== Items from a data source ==

============================================================

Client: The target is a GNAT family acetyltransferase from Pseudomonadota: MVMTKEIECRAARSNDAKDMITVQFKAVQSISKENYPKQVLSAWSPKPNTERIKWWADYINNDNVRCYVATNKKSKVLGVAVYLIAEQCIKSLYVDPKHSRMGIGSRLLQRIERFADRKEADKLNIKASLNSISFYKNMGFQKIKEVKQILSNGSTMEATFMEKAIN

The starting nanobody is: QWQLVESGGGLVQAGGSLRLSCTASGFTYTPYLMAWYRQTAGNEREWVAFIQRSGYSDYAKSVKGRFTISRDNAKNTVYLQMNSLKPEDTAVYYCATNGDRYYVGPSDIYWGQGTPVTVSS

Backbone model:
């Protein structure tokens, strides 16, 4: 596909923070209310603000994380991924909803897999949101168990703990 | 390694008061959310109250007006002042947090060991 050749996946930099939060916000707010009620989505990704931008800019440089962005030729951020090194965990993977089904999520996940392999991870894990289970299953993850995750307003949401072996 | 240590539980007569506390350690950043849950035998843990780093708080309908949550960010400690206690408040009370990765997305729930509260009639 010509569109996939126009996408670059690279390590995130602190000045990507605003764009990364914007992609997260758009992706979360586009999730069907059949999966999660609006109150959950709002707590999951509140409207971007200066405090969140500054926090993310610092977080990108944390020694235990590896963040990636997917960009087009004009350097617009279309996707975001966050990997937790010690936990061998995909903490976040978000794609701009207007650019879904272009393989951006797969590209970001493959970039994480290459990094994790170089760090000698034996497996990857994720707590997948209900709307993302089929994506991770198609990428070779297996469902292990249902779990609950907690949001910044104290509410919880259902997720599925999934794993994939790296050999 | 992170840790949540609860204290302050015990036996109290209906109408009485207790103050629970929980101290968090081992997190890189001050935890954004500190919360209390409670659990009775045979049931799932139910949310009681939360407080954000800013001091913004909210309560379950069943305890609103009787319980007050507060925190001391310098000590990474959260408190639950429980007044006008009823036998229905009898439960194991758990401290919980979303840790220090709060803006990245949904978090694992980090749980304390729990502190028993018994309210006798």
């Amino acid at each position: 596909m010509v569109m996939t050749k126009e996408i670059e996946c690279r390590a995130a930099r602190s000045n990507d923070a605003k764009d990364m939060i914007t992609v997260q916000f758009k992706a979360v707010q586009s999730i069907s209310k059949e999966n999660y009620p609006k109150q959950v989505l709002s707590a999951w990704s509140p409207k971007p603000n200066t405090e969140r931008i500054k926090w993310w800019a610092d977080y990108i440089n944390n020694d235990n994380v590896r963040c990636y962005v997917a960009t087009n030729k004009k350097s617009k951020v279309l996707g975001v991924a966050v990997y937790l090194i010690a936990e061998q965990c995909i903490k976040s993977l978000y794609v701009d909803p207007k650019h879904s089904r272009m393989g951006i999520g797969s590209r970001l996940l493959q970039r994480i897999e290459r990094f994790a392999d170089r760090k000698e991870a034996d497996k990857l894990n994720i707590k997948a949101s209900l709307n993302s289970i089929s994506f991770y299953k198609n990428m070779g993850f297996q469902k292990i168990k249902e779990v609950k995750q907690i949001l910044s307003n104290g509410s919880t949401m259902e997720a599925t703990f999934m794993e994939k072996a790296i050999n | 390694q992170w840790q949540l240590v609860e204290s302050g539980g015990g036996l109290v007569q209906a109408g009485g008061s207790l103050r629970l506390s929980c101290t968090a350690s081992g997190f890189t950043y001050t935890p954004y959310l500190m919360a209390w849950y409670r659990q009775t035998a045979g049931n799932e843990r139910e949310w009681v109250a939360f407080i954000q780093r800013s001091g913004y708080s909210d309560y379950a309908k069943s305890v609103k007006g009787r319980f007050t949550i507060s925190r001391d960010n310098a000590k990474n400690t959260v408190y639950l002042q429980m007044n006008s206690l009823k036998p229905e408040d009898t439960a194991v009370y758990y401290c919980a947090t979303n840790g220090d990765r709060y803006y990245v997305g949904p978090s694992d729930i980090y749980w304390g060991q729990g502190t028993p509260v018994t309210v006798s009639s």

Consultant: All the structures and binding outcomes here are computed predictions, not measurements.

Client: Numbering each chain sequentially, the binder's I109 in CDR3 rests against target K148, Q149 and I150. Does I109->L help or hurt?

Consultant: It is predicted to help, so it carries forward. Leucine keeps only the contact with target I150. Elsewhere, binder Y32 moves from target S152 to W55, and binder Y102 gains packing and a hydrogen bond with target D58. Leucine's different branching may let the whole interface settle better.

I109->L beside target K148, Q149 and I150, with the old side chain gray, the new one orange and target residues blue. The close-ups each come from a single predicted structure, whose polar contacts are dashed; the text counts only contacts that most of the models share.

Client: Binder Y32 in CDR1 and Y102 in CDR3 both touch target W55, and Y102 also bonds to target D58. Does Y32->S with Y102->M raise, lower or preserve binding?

============================================================

== Exercise details ==
Scan the entries above and return each line that holds "Does".

== Answer ==
Client: Numbering each chain sequentially, the binder's I109 in CDR3 rests against target K148, Q149 and I150. Does I109->L help or hurt?
Client: Binder Y32 in CDR1 and Y102 in CDR3 both touch target W55, and Y102 also bonds to target D58. Does Y32->S with Y102->M raise, lower or preserve binding?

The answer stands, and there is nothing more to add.